As humanity developed, nature became increasingly cultivated. As humans became more utilitarian, nature paid the price.
Kibbutz nature is a hybrid: a human act of cultivation combined with a communal social model that always sought closeness to nature and truth. Kibbutz nature represented this ideal and, together with the value of labor, completed the secular “religion” of the kibbutz.
It is an intriguing hybrid.

Both Ziva and Sophie grow, from the personal and the private, branches of questions about nature and cultivation, and about the strange cooperative-capitalist way of life in which they live. Through kibbutz nature they ask: Is all this still alive? Perhaps on life support? Artificial? What still pulses with life, and what belongs to the past and is gone? Are they living the dream, or trapped in a “golden cage,” just before the kibbutz itself becomes a zoo — a place people come to see what no longer exists naturally, only as an exhibit of the past?

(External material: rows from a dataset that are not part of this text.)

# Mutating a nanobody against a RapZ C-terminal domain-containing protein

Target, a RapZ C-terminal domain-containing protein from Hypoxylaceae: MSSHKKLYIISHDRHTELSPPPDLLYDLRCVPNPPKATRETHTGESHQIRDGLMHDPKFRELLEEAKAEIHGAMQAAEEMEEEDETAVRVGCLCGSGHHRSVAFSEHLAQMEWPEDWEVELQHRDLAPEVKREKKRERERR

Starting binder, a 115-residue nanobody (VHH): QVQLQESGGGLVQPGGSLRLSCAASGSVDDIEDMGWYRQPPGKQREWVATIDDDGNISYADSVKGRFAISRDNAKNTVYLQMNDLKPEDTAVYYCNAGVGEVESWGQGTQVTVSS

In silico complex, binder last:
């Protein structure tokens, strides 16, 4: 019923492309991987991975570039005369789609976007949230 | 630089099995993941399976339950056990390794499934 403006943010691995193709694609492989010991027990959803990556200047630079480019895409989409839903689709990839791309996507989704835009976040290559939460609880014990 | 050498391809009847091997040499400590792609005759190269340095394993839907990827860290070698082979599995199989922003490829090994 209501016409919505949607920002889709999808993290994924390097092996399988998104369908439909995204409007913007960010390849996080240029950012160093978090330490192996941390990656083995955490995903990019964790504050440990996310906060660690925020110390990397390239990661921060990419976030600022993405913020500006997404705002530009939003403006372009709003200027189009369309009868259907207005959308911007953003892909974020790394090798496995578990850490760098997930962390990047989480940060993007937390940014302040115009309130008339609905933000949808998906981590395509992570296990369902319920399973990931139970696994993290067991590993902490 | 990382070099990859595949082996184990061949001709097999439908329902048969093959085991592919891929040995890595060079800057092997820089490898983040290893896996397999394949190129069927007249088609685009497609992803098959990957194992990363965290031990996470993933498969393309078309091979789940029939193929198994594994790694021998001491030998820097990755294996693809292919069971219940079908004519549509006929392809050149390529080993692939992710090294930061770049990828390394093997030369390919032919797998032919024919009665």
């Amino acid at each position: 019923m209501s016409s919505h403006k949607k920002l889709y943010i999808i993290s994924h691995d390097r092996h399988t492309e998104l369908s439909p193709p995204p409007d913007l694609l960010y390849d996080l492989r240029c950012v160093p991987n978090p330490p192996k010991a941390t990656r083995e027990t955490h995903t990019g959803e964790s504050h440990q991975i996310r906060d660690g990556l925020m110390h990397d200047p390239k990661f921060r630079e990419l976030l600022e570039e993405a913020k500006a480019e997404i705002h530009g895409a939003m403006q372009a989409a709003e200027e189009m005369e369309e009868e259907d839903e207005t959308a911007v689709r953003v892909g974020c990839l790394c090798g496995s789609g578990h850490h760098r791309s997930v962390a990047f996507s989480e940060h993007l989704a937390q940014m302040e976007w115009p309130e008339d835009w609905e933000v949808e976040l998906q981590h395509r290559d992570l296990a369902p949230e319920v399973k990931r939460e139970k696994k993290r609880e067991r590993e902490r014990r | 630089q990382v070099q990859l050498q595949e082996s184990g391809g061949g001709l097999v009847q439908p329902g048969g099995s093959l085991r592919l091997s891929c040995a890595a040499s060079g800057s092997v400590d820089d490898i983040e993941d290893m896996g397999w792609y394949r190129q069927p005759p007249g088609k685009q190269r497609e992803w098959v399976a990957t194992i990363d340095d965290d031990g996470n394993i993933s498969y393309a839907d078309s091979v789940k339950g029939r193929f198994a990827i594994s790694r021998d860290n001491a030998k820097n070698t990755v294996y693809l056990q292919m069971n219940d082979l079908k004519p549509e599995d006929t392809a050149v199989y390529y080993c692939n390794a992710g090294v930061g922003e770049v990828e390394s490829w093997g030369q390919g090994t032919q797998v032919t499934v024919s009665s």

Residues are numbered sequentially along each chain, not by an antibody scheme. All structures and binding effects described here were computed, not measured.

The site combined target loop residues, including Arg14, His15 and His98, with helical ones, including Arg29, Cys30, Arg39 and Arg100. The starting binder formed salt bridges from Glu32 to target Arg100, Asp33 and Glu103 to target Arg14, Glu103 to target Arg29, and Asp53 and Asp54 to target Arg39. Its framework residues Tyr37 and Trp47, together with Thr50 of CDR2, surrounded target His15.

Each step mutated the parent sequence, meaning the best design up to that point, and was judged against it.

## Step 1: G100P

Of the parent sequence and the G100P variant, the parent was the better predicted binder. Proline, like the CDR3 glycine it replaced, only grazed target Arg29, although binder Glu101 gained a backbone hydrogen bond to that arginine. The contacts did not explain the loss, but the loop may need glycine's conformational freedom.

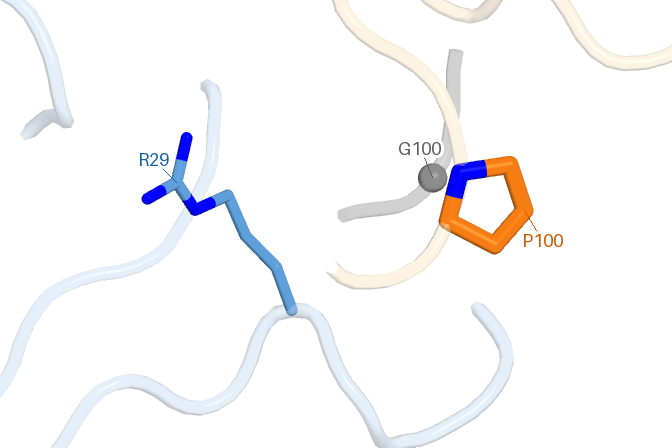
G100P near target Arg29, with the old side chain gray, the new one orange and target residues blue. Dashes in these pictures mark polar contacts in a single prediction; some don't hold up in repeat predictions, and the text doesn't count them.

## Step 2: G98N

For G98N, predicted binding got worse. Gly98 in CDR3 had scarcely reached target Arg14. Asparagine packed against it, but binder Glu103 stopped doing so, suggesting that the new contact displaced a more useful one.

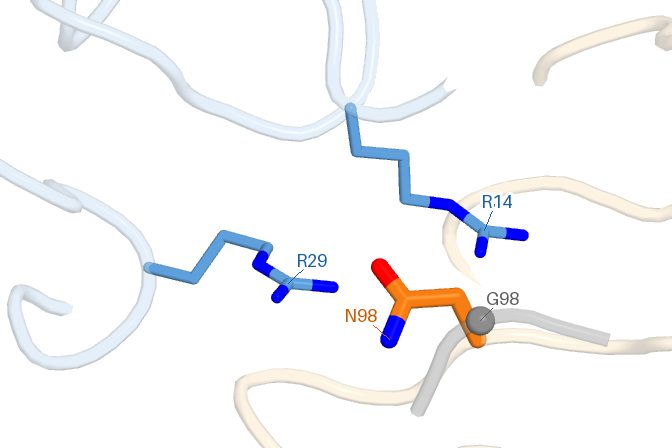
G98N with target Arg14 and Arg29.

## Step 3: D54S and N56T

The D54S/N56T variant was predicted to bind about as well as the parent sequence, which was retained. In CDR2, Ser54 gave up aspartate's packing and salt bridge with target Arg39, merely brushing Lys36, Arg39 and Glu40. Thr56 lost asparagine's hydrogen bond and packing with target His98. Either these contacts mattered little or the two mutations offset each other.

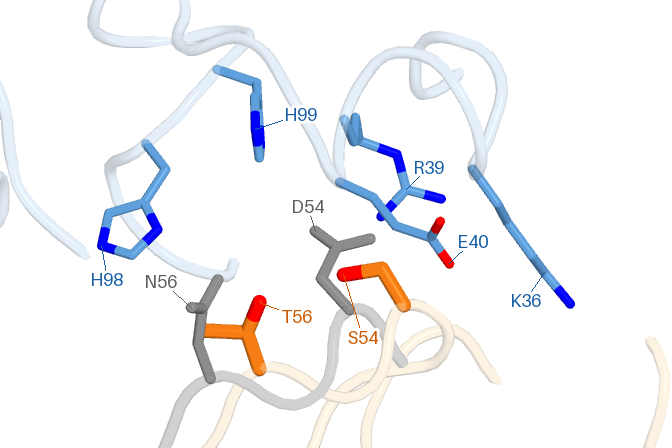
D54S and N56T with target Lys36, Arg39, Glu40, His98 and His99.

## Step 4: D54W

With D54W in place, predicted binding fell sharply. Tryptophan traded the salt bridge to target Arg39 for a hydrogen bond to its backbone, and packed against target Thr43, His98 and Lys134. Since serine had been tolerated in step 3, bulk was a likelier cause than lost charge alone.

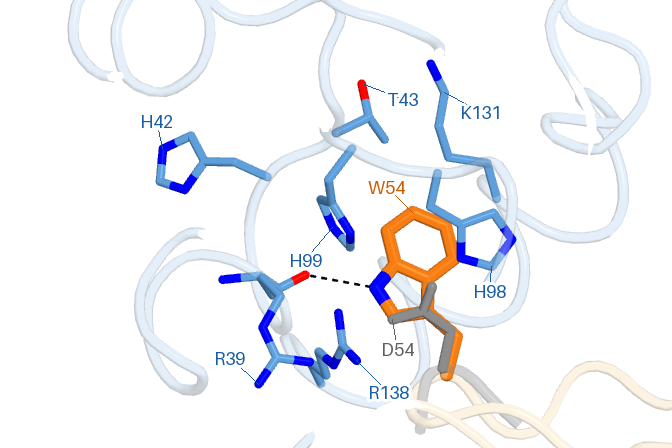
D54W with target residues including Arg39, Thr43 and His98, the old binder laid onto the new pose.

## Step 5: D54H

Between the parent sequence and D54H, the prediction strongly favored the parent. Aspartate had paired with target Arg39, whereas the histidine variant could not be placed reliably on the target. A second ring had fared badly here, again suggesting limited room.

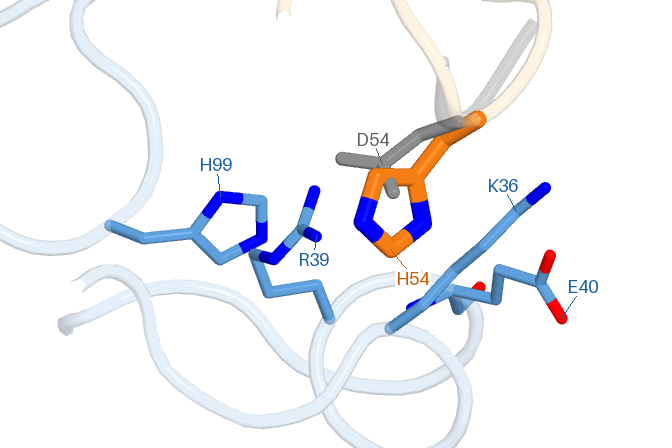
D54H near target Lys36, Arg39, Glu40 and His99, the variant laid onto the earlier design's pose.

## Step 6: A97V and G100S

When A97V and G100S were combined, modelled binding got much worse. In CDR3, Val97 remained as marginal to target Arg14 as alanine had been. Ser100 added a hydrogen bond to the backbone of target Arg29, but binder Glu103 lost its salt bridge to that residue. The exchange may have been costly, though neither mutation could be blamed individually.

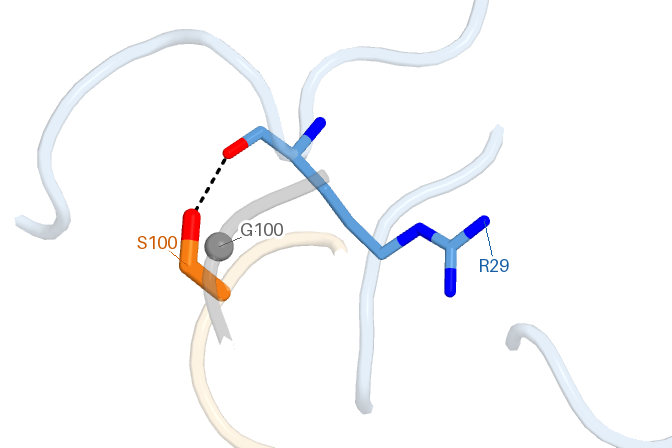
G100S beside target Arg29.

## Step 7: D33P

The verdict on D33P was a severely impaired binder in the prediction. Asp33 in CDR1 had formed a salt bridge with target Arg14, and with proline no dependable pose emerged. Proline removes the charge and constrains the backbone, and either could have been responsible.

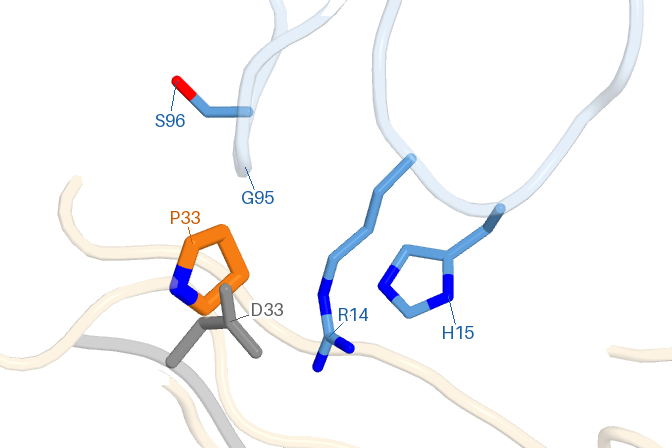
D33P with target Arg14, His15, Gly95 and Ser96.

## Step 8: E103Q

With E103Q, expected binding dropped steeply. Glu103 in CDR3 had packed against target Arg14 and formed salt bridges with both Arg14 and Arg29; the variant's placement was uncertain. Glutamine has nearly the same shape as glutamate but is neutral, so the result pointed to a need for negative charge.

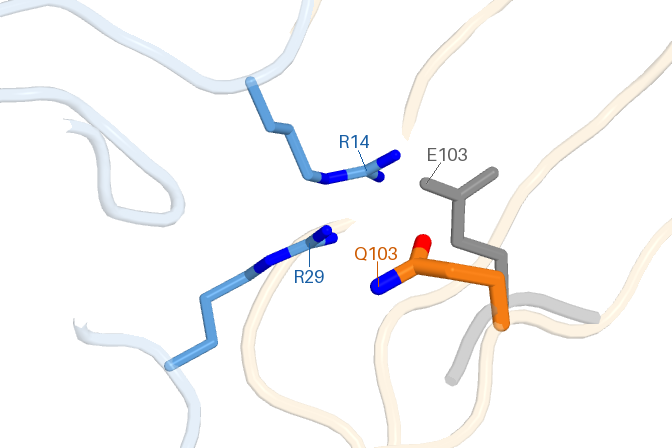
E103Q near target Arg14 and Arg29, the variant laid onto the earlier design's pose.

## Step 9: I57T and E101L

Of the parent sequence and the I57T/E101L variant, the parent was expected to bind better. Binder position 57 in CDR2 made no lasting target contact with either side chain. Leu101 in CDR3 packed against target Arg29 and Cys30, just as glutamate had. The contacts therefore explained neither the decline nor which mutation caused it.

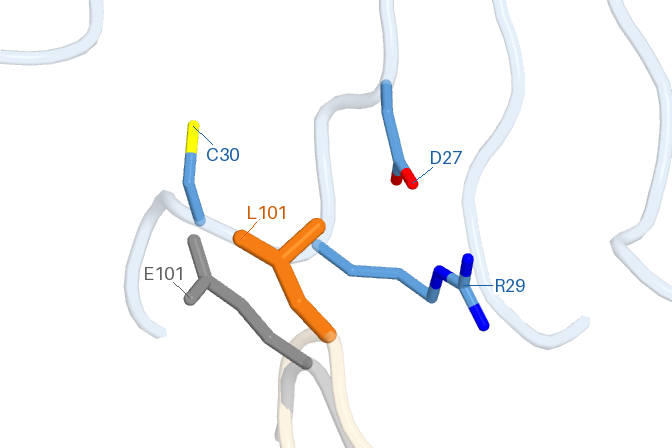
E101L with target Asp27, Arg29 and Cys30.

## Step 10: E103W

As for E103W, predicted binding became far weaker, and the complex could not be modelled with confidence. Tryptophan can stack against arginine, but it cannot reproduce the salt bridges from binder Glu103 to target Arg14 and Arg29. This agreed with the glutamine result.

When IKEA sells plastic plants, kibbutz courtyards are covered with synthetic grass, and public buildings across the country are wrapped in artificial greenery, one may ask: what remains, a hundred years after its birth, of kibbutz nature and what it once symbolized?

P.S.
This is no longer just an internal kibbutz conversation. The capitalist world, the privatization of public institutions, the rising cost of living, the cost of housing, and the climate crisis compel all of us in this country to look again and seek new answers.